Das Besondere: Die Studie wurde mit Sexarbeitenden durchgeführt, nicht nur über sie. So entstand Vertrauen – und dadurch ehrliche, lebensnahe Erkenntnisse.
Die zentrale Erkenntnis der Studie? Das größte gesundheitliche Risiko für Sexarbeitende sei Stigma, sagt Lydia. Gewaltandrohungen, Diskriminierung, psychischer Stress – viele Teilnehmende berichteten von Erfahrungen, die sie krank machen.
Und viele wagen es nicht, offen mit Ärzt*innen oder im privaten Umfeld über ihren Beruf zu sprechen.

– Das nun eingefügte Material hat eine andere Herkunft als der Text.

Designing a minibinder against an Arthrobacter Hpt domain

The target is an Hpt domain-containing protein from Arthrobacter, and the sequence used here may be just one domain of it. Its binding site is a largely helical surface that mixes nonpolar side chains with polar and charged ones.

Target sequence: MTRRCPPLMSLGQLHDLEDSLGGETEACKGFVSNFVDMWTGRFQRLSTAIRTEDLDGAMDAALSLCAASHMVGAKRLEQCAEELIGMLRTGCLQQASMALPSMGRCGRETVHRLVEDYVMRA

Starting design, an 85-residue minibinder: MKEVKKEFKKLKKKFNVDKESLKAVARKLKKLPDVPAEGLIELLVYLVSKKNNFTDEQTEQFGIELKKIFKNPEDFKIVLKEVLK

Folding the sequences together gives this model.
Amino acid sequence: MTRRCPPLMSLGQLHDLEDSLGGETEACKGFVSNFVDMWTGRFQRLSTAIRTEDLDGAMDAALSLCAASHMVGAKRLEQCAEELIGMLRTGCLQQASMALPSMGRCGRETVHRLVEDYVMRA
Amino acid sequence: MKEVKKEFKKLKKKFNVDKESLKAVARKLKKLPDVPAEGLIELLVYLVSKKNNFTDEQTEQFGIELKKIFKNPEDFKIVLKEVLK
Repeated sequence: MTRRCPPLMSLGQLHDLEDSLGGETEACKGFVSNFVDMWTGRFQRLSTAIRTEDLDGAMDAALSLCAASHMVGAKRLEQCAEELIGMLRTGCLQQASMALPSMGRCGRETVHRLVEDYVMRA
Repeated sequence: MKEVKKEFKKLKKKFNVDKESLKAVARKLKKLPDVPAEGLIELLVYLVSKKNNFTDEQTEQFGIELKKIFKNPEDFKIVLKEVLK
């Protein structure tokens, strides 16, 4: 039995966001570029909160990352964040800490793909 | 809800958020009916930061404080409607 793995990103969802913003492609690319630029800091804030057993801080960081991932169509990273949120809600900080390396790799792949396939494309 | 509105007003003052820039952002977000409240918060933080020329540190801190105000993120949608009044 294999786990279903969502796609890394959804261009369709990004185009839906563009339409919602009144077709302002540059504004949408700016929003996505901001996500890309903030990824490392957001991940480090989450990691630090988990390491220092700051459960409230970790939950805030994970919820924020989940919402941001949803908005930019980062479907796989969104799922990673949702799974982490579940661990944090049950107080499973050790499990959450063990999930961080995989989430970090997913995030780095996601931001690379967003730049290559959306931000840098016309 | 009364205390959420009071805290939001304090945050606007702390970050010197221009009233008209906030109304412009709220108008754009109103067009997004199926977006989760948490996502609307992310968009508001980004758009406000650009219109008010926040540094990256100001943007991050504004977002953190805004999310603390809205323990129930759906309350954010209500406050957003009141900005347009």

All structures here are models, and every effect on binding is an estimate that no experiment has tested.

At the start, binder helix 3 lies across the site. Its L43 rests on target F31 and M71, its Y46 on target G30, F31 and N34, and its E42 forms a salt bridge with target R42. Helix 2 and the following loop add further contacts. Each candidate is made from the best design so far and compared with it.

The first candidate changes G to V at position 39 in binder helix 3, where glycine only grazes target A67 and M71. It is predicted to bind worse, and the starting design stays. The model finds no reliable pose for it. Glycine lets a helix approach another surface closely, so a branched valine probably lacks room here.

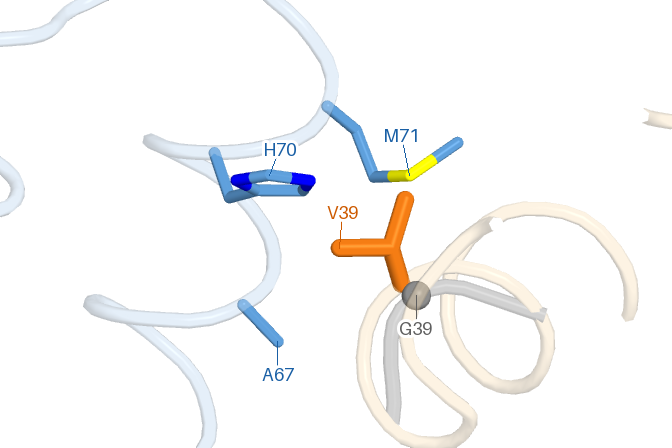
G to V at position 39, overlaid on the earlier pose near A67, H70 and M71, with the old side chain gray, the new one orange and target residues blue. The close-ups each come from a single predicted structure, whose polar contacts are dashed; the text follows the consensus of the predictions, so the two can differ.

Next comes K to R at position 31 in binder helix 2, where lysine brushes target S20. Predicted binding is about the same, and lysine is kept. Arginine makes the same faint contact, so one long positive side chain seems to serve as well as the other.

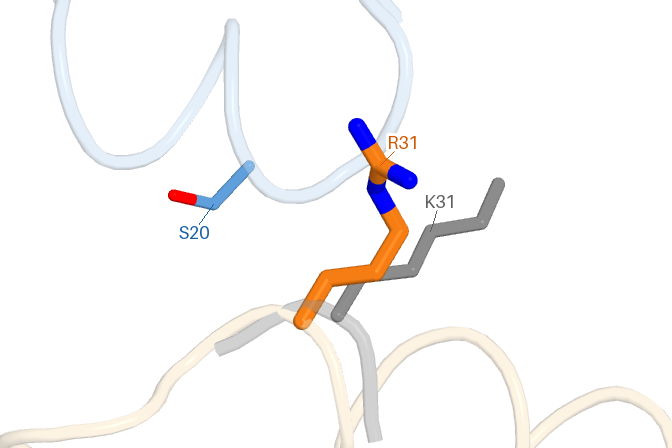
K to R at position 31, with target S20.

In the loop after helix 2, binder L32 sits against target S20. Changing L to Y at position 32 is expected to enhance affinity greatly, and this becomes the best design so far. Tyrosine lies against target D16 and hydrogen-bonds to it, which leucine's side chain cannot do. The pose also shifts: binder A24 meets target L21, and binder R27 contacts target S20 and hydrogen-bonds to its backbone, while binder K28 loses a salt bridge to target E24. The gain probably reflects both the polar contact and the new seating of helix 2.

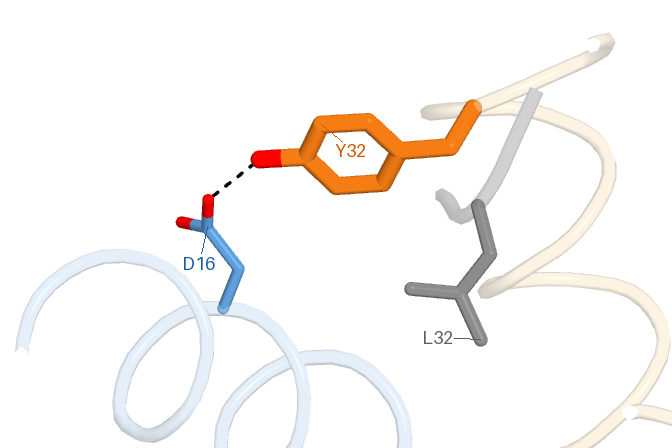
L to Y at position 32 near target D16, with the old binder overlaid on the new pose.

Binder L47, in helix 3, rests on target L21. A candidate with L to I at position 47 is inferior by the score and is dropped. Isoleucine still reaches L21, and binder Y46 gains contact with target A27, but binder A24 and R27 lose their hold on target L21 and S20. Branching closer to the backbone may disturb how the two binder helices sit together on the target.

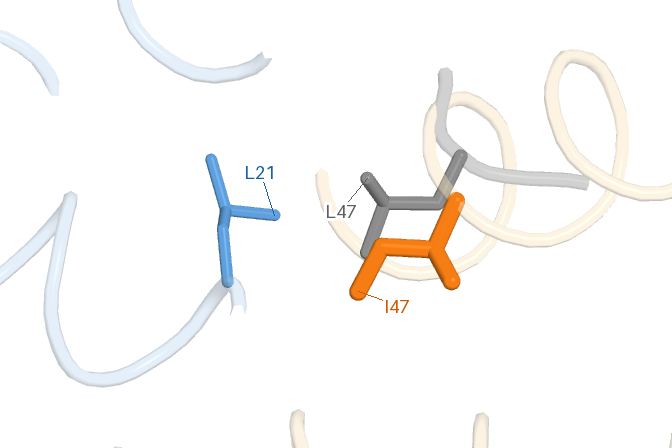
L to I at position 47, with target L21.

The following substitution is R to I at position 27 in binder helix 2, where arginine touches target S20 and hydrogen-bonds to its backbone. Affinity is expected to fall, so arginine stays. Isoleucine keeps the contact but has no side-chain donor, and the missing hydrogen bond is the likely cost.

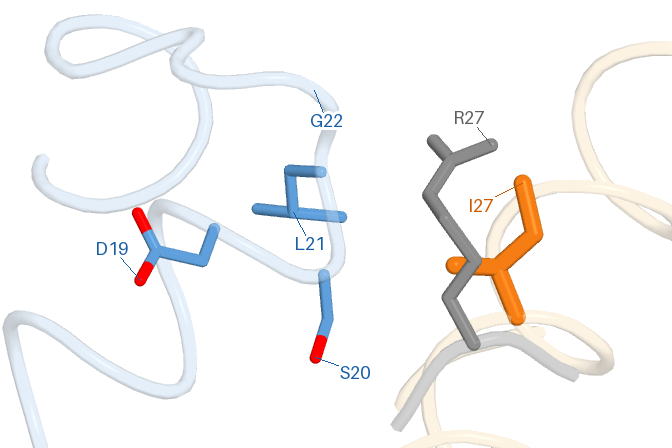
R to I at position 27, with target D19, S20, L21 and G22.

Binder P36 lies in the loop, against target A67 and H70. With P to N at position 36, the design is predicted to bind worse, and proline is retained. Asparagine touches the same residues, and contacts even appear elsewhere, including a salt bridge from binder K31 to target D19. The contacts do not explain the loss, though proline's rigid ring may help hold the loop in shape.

Am 2. Juni wurde der 50. Internationale Hurentag begangen – ein Gedenktag, der an die Besetzung der Kirche Saint-Nizier in Lyon 1975 erinnert. Für Lydia ist dieser Tag sowohl ein politisches Zeichen als auch ein emotionaler Moment:
„Das ist unser Feiertag. Wir erinnern daran, dass wir Menschen sind wie alle anderen – mit Würde, mit Rechten, mit Geschichten.“
Dass die Aktionswoche in einer Kirche stattfand, empfindet sie als starkes Zeichen:
„Ich selbst bin nicht religiös, aber ich finde es schön, dass uns hier mit Respekt begegnet wird.“ Das Bild von „Hure oder Heilige“
– tief verankert im kulturellen Gedächtnis – wird so durch reale Begegnungen aufgebrochen.
Auch wenn Lydia Veränderungen spürt – etwa durch jüngere Generationen, die offener mit dem Thema umgehen –, bleibt das Stigma bestehen. Gerade in offiziellen oder familiären Kontexten überlegen viele immer noch, was sie sagen dürfen. Und genau das sei das Problem.
Deshalb setzt sich Lydia weiter ein – als Rednerin, Forscherin und Gesprächspartnerin. Ihre Botschaft: Sexarbeit ist Arbeit. Menschen in der Sexarbeit verdienen Respekt, Sicherheit und gesellschaftliche Anerkennung.